Buy the first two Civilian Infrastructure upgrades, that will negate the upkeep costs for the planet immediately, as well as raise the population cap to a comfortable 70-100 (except asteroids, which are capped at one). Between removing the upkeep and taxes from a growing population, you'll recoup the investment fairly quickly (about 5-8 minutes of game time, depending on loyalty). Trade is important later in the game when your empire becomes more far-flung. Advent, who get culture techs early, defer trade, but lose less income to disloyalty. TEC get trade fast, so they can quickly get a thriving trade route going, but building out a trade route is much more costly than planting an early transmitter. Vasari have late access to both loyalty and trade, but their scouts let them dominate neutral resource nodes, which they can sell on the black market to supplement their early credits.
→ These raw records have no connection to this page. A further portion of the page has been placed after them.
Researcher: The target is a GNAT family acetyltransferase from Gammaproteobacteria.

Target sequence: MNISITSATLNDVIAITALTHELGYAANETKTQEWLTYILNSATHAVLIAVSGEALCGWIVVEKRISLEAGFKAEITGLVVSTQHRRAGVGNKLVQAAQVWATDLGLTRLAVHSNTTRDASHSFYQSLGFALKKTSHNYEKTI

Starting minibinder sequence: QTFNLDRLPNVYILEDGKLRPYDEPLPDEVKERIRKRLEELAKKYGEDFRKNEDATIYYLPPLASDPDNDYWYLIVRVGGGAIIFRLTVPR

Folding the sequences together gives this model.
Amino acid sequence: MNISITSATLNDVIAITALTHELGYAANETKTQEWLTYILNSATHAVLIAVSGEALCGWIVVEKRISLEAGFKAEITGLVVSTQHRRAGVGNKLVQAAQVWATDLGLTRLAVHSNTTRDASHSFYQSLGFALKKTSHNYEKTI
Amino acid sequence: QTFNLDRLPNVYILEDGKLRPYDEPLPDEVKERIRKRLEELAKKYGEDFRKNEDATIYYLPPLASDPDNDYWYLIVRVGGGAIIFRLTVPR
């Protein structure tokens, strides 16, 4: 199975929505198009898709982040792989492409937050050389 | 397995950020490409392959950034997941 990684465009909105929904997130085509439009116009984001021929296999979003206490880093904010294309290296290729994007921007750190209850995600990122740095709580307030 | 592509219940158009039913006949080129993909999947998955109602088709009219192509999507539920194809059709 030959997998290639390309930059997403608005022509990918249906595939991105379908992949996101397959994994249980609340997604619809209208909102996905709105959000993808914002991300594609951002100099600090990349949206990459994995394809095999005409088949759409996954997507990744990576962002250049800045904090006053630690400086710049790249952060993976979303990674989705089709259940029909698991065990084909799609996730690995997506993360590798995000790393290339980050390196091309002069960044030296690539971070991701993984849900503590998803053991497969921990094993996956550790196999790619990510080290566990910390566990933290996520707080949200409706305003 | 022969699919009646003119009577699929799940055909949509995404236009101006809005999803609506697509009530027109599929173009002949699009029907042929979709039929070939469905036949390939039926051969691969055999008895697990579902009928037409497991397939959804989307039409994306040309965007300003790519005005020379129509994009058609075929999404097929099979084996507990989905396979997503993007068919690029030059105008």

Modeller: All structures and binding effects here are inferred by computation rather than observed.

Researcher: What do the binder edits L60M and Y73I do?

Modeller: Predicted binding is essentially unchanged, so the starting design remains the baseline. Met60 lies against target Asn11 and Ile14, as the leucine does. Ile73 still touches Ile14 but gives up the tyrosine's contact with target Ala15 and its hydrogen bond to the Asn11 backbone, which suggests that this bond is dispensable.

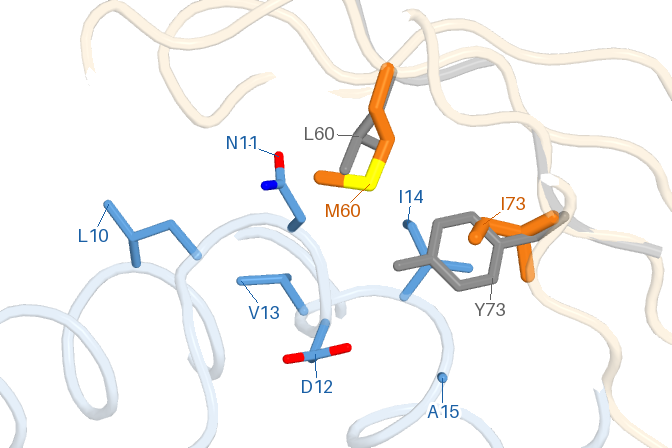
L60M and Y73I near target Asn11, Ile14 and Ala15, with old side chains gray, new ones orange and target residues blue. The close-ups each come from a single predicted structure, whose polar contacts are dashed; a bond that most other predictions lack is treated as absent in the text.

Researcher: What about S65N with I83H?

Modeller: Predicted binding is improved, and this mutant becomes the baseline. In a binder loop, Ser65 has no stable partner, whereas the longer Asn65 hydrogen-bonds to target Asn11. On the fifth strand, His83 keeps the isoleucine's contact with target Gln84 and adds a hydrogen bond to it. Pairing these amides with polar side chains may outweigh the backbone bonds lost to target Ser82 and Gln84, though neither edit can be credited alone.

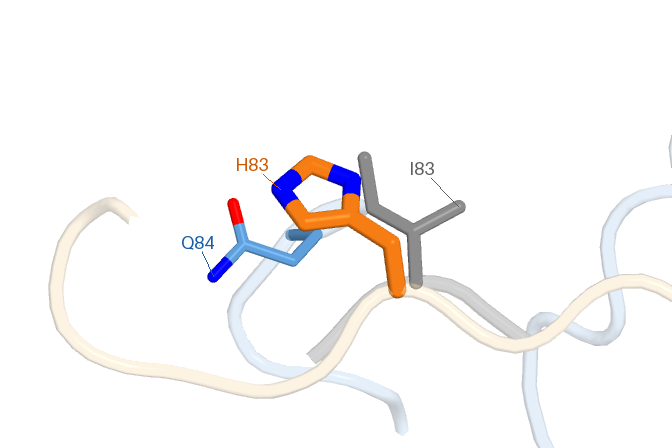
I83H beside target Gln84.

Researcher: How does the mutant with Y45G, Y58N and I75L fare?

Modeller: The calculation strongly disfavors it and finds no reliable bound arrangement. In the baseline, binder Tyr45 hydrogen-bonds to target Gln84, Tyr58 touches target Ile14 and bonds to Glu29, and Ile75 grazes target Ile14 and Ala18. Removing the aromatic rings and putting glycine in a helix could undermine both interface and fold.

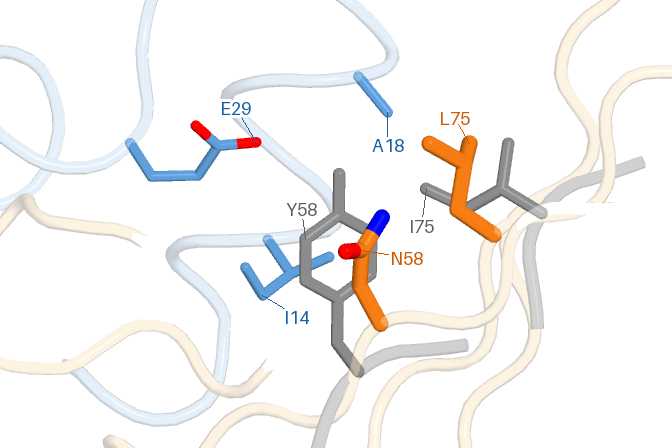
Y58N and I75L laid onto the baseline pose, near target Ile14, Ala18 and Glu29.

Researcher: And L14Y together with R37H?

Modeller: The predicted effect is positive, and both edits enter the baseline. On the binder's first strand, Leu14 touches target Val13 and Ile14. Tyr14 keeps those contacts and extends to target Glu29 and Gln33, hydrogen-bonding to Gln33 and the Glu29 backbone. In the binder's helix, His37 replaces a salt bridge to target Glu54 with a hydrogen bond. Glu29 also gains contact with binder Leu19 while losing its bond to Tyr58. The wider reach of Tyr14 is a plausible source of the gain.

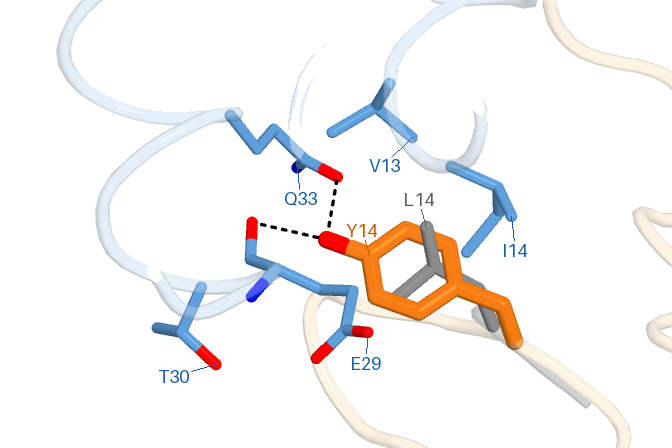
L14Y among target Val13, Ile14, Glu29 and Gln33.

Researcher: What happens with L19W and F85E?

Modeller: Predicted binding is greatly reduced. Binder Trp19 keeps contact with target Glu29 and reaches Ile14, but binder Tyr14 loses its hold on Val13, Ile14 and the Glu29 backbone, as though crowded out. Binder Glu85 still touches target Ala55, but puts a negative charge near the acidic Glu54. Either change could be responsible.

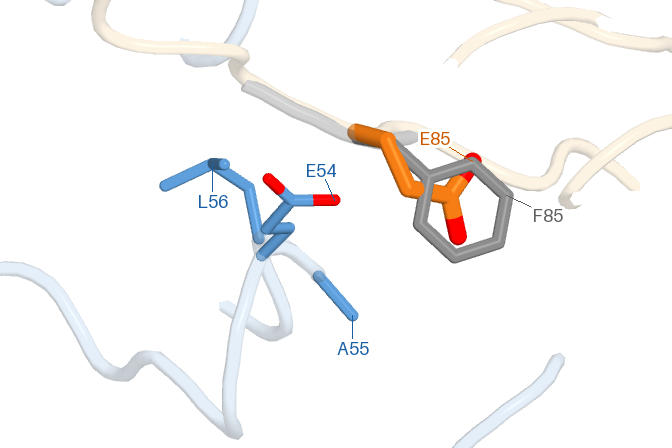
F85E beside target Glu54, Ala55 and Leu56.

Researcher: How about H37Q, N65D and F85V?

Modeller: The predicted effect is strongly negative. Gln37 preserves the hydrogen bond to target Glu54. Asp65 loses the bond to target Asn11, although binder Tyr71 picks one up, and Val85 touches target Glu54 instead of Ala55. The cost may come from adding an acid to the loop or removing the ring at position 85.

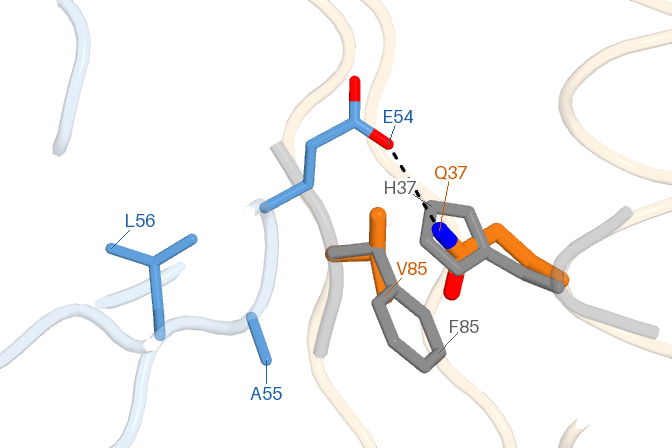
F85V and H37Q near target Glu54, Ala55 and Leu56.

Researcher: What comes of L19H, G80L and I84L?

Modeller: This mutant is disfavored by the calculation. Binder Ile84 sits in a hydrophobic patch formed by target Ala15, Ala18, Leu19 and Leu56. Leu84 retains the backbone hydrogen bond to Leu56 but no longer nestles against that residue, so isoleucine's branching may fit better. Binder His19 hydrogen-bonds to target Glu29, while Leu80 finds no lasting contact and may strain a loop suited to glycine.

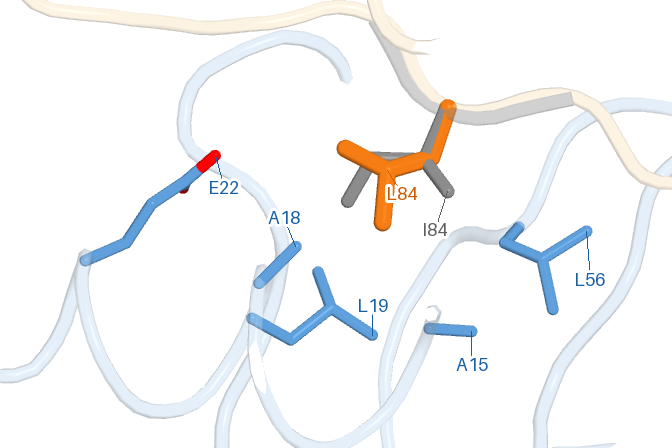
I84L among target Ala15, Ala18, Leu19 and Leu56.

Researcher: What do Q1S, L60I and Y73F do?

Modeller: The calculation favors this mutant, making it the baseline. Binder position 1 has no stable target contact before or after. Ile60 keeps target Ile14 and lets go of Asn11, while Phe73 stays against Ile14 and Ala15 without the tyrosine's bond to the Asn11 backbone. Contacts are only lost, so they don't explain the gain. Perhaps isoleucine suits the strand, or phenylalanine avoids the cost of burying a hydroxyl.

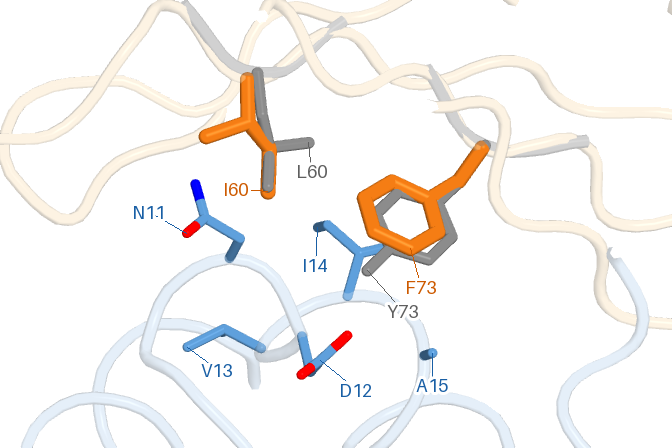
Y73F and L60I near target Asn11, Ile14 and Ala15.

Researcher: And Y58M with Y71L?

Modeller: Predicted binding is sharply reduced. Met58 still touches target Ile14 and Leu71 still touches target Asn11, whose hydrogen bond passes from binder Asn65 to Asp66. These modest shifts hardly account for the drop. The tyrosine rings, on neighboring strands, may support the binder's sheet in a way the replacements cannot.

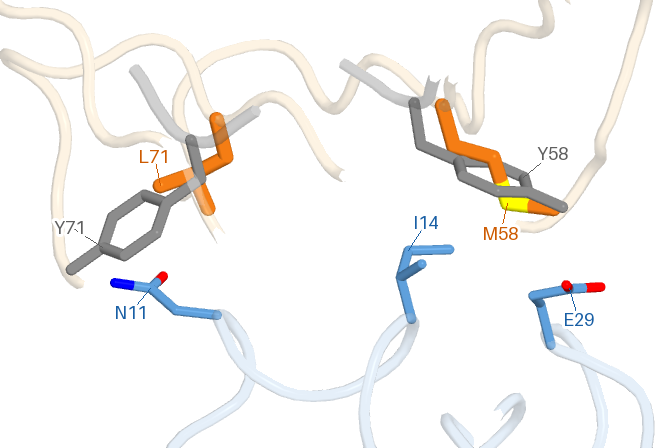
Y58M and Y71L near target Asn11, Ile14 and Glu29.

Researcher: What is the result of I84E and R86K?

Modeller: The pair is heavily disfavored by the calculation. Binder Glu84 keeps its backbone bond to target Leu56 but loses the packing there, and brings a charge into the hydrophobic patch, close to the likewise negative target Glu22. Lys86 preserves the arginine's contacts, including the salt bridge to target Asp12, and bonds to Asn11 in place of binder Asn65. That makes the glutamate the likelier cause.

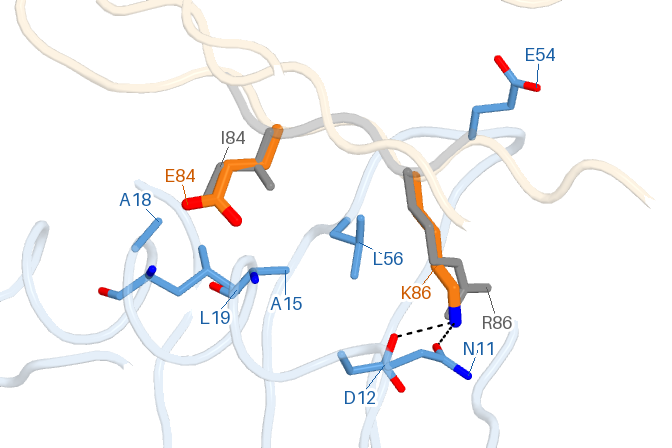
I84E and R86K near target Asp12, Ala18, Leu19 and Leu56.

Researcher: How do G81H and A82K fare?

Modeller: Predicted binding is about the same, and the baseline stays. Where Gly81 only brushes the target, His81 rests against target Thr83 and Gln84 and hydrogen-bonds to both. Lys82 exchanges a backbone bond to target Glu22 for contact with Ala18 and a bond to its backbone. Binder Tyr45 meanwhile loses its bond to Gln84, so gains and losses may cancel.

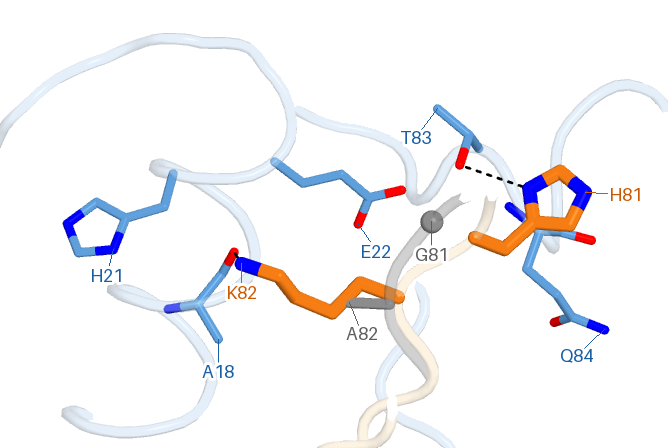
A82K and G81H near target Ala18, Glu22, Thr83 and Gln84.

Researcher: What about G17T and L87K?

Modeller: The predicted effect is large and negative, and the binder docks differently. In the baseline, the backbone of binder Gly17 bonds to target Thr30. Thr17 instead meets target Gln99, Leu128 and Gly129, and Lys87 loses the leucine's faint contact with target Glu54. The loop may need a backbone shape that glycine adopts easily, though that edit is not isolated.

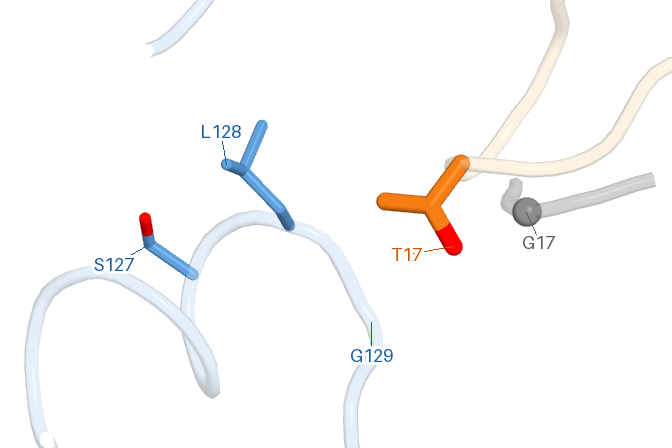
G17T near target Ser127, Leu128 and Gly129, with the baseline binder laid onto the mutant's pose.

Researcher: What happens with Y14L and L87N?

But in all cases, expansion is the lifeblood of your early economic development. Even if you sink a bunch of credits into infrastructure, remember that you're gaining the resource asteroids of the system, and will use those to defray the costs of your expansion, and later, the size of your empire will ensure a robust and efficient trade route. When building your trade route, make sure you don't close a loop that might make it shorter.
Refineries are best used, IMO, to leverage well-placed planets, especially one that is off your trade route, yet adjacent to a lot of asteroid-rich systems.
PS: Just remembered: Don't forget, every planet you conlonize has a certain number of free logistical slots, and the first upgrade is the cheapest. So that tiny asteroid may have cost you 450 credits and 150 minerals to buy off its upkeep penalty, but you get the free logistical capacity with it. So, expand, expand, expand.